As the answer, give every line of the records that includes the word "overlaid".

###

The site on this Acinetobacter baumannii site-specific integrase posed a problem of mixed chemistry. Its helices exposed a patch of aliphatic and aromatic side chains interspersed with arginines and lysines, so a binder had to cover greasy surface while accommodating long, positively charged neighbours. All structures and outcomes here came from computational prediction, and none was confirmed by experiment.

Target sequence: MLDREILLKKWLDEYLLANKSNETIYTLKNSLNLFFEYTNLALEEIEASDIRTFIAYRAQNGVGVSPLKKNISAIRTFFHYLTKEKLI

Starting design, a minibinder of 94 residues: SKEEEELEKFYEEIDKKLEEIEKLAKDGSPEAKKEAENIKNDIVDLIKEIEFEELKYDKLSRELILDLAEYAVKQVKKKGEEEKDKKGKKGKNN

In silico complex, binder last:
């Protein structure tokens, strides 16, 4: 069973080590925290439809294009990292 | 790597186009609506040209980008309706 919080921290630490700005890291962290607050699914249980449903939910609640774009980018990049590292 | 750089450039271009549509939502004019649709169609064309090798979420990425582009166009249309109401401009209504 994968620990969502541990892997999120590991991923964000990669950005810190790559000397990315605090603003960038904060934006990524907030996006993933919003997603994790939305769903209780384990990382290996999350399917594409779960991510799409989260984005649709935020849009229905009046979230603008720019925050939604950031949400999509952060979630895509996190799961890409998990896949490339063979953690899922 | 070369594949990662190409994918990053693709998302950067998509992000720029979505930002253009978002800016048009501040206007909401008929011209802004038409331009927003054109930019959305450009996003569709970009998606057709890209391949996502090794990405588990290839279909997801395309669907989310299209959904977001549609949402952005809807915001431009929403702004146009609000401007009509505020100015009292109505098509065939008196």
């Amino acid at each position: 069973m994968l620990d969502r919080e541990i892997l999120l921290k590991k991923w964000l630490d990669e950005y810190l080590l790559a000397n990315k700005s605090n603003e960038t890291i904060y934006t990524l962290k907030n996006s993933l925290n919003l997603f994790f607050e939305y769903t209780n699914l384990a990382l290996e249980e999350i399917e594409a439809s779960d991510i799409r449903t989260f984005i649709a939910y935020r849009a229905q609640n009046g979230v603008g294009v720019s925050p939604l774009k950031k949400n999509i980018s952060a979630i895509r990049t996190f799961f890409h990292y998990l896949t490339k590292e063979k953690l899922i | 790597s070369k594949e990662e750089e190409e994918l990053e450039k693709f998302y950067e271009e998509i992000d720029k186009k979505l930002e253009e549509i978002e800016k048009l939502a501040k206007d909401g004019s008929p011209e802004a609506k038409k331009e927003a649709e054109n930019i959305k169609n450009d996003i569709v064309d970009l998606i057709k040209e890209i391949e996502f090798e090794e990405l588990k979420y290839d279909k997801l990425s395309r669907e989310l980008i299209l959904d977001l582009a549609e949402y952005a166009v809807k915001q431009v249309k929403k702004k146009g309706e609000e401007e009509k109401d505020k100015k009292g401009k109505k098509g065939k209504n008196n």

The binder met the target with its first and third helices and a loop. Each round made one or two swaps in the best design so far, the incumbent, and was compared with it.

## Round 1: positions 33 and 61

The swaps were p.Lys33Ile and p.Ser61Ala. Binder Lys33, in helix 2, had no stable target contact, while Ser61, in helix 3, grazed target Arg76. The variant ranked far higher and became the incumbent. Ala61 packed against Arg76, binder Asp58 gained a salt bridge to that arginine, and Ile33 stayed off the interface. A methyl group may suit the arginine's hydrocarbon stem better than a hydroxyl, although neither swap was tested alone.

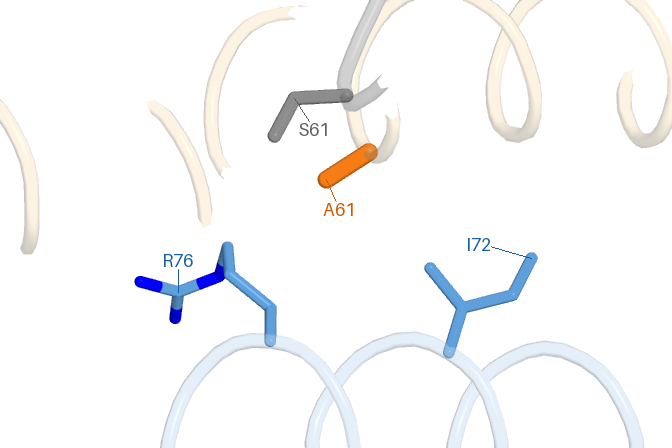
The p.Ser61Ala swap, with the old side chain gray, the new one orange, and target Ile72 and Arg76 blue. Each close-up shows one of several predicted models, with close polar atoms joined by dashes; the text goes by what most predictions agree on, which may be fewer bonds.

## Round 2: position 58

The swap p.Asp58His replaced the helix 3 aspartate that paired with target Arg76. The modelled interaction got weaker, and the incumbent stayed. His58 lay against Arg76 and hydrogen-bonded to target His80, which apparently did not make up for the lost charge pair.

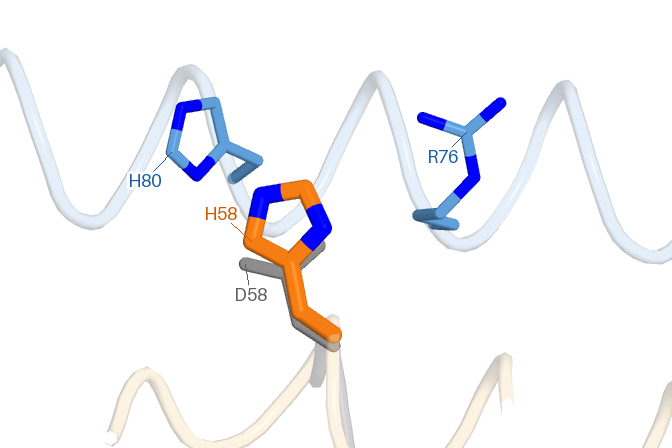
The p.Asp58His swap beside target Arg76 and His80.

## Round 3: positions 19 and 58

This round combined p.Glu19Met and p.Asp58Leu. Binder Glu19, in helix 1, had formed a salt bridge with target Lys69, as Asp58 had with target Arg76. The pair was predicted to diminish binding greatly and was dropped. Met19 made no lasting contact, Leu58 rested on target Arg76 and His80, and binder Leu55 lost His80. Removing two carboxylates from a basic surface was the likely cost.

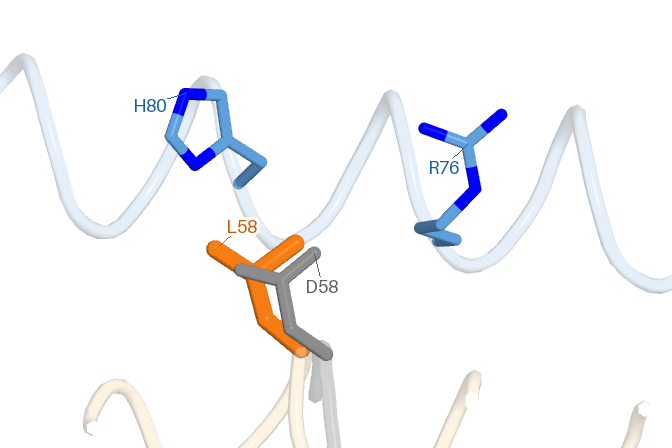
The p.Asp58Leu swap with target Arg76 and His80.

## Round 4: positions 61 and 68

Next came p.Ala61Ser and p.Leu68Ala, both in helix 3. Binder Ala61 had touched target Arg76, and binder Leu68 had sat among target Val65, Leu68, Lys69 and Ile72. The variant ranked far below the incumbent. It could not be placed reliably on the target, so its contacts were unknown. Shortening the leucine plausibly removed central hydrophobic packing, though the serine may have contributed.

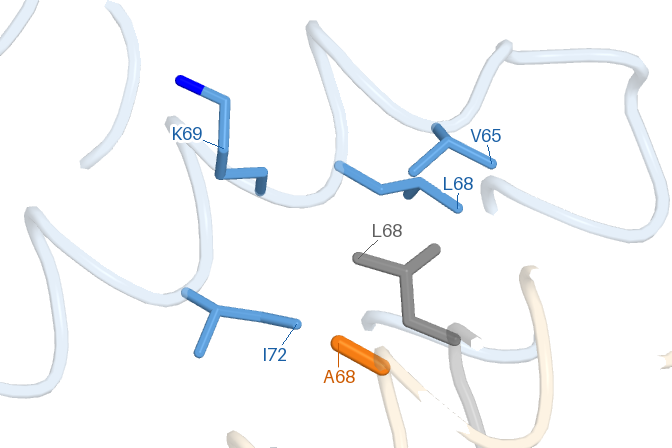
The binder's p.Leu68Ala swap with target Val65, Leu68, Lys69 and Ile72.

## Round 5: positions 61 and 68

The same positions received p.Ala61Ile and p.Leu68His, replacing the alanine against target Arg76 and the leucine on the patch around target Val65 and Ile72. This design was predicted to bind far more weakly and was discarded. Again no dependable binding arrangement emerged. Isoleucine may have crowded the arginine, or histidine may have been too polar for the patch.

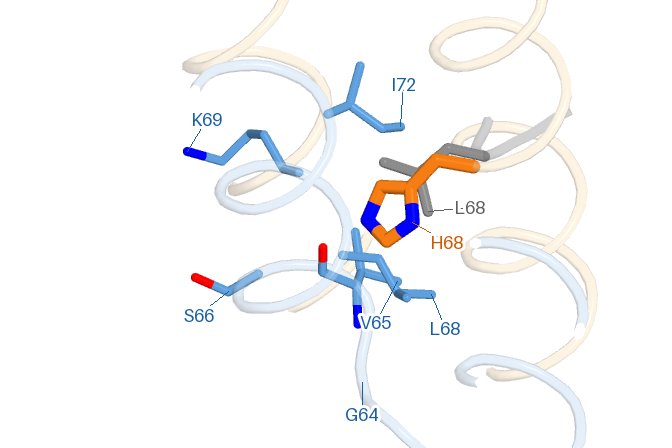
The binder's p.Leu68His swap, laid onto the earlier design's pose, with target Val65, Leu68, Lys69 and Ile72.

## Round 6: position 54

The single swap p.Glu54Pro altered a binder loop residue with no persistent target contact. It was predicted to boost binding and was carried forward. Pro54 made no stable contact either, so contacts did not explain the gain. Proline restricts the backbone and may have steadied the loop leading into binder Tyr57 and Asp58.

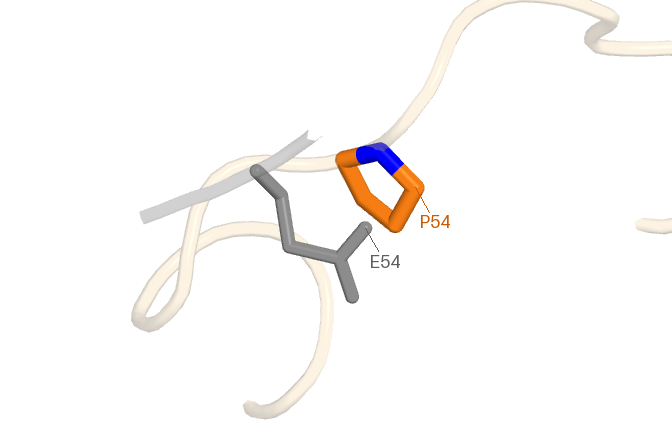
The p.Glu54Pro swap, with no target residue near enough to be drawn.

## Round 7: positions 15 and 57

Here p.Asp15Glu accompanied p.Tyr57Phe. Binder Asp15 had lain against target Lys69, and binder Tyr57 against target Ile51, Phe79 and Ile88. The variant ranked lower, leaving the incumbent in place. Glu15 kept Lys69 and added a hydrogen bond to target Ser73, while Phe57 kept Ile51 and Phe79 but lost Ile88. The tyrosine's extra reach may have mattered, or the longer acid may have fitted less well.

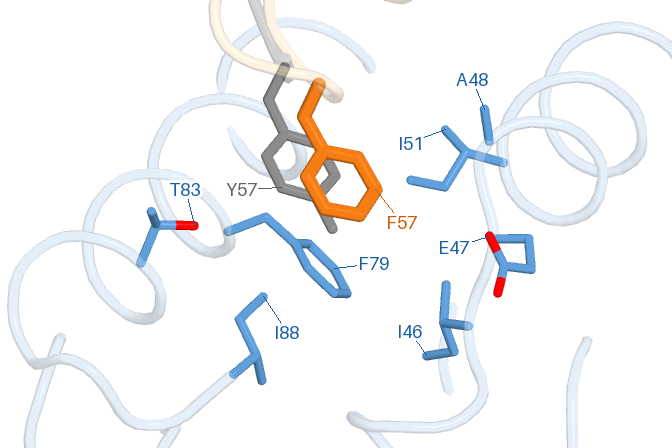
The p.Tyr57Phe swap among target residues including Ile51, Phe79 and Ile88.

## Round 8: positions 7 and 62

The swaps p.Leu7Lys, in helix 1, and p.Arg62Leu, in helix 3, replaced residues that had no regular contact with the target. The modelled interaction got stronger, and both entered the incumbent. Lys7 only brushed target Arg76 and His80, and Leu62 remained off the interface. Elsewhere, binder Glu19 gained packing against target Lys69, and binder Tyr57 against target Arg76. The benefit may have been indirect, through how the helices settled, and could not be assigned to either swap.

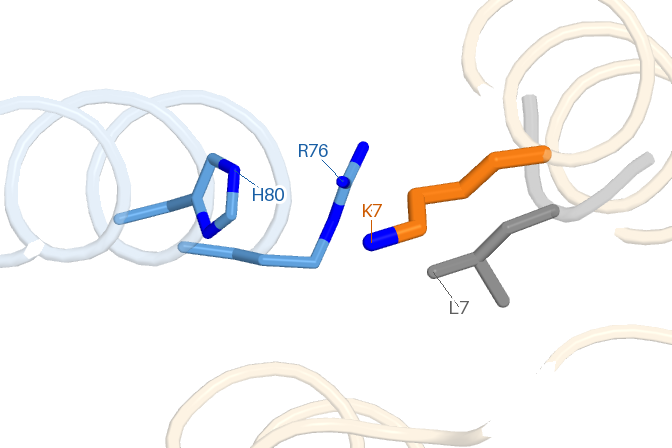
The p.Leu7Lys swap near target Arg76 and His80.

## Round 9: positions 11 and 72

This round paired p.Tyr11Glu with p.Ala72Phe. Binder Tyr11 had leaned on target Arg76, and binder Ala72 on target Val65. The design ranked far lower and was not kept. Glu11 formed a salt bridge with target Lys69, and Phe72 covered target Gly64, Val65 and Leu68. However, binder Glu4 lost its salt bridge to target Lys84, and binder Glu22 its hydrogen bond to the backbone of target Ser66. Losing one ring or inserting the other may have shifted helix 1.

###

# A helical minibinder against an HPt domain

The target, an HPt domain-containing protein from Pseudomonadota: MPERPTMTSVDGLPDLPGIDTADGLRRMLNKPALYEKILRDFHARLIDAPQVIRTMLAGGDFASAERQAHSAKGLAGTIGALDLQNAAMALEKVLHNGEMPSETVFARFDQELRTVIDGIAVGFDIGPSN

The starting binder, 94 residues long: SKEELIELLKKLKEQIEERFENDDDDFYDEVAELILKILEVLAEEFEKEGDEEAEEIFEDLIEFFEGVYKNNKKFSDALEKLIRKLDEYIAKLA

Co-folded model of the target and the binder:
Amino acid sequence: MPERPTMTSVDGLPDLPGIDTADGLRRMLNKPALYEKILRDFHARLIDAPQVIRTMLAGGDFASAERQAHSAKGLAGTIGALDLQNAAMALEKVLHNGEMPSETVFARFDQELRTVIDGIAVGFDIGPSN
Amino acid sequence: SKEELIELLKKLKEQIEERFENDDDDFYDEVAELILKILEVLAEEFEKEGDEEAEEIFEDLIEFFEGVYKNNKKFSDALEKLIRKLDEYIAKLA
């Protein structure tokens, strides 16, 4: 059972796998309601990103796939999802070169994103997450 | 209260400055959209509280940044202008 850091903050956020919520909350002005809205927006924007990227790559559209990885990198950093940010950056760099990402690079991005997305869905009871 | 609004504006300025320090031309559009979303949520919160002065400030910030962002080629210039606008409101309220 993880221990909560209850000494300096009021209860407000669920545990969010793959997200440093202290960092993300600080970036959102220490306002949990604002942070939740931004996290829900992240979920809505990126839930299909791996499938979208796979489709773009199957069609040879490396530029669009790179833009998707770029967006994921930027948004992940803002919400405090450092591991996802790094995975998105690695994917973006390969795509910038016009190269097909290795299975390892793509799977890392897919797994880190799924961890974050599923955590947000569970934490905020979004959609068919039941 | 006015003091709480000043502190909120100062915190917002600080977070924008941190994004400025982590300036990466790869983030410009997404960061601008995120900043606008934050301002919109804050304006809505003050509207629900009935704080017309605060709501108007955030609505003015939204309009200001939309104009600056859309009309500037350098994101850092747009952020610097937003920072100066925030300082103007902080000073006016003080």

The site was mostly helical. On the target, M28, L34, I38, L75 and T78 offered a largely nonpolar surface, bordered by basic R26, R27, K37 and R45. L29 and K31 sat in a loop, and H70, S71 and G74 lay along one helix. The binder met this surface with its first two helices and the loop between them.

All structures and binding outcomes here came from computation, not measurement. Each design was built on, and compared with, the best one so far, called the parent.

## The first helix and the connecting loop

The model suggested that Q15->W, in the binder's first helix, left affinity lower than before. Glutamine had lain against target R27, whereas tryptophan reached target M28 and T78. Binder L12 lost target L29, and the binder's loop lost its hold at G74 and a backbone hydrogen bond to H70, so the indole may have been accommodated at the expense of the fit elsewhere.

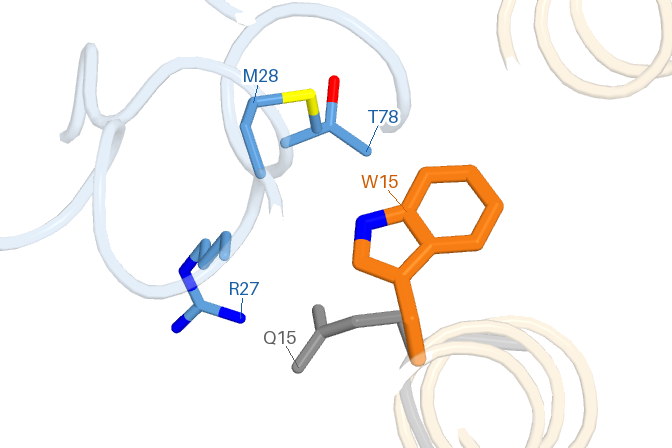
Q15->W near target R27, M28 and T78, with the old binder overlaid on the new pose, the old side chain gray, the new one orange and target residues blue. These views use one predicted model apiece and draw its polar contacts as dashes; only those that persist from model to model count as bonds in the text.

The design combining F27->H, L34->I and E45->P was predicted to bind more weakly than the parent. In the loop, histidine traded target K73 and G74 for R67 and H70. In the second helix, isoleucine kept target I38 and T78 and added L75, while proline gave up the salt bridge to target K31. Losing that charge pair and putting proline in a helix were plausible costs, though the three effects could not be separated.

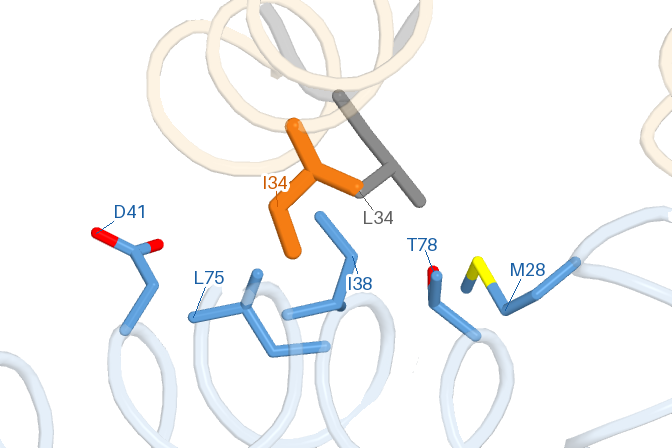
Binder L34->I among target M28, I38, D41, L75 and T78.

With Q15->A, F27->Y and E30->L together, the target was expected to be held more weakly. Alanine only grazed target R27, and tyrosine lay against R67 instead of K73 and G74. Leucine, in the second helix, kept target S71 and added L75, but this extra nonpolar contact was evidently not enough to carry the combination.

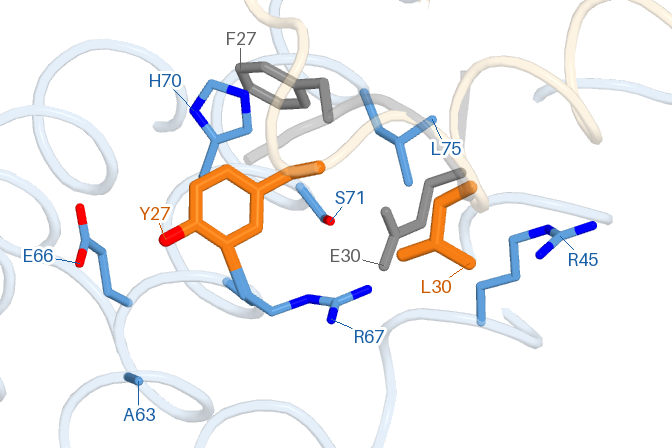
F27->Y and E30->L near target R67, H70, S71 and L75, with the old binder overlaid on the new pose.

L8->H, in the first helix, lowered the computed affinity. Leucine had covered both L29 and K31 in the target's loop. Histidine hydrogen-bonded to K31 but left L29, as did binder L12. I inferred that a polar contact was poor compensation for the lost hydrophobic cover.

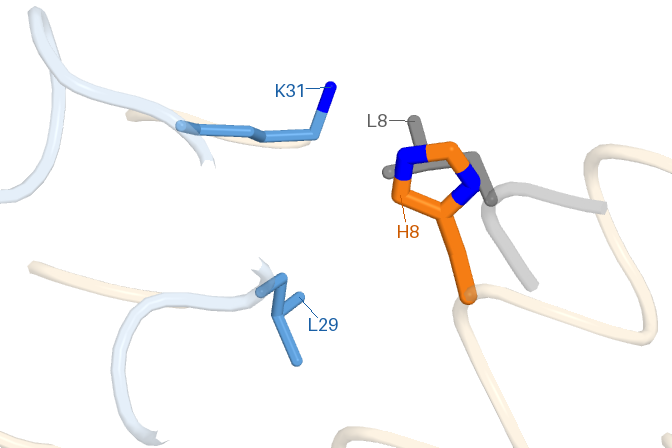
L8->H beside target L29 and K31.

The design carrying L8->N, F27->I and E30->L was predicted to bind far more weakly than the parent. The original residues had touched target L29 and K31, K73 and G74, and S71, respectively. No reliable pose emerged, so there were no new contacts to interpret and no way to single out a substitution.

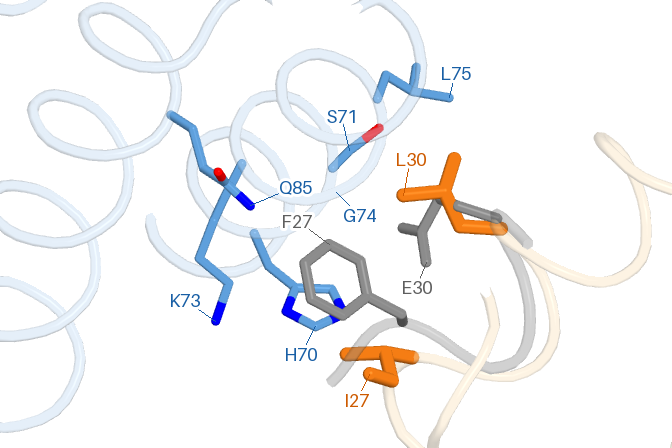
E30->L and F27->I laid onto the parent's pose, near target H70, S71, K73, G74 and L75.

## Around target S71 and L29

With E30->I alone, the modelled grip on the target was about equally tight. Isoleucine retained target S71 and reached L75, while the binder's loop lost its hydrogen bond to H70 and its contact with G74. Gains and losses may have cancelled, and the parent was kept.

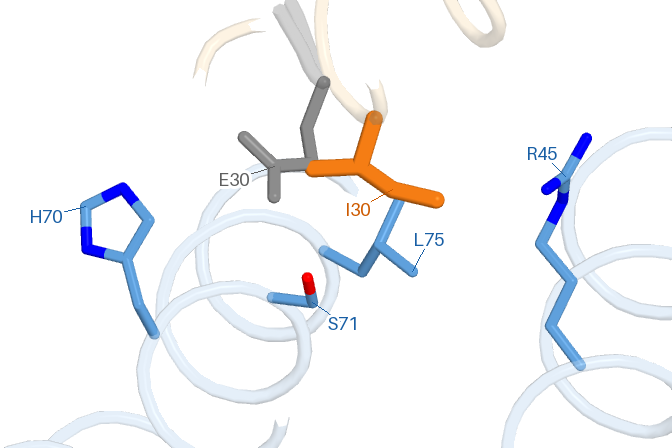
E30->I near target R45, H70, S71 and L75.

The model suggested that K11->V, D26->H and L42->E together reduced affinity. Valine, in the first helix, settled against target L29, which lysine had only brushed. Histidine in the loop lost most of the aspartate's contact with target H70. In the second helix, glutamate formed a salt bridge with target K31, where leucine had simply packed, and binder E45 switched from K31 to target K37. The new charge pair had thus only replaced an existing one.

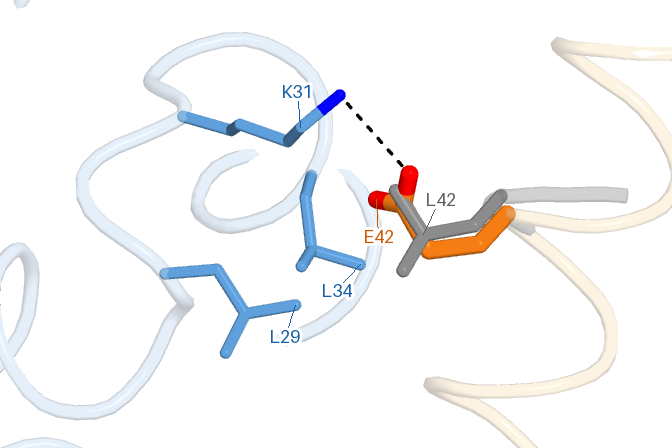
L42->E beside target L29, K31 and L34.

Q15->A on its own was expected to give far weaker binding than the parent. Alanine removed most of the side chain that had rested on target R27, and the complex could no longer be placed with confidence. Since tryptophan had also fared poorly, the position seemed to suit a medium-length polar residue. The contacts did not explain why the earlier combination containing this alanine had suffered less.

###

- EXERCISE ANSWER:
Q15->W near target R27, M28 and T78, with the old binder overlaid on the new pose, the old side chain gray, the new one orange and target residues blue. These views use one predicted model apiece and draw its polar contacts as dashes; only those that persist from model to model count as bonds in the text.
F27->Y and E30->L near target R67, H70, S71 and L75, with the old binder overlaid on the new pose.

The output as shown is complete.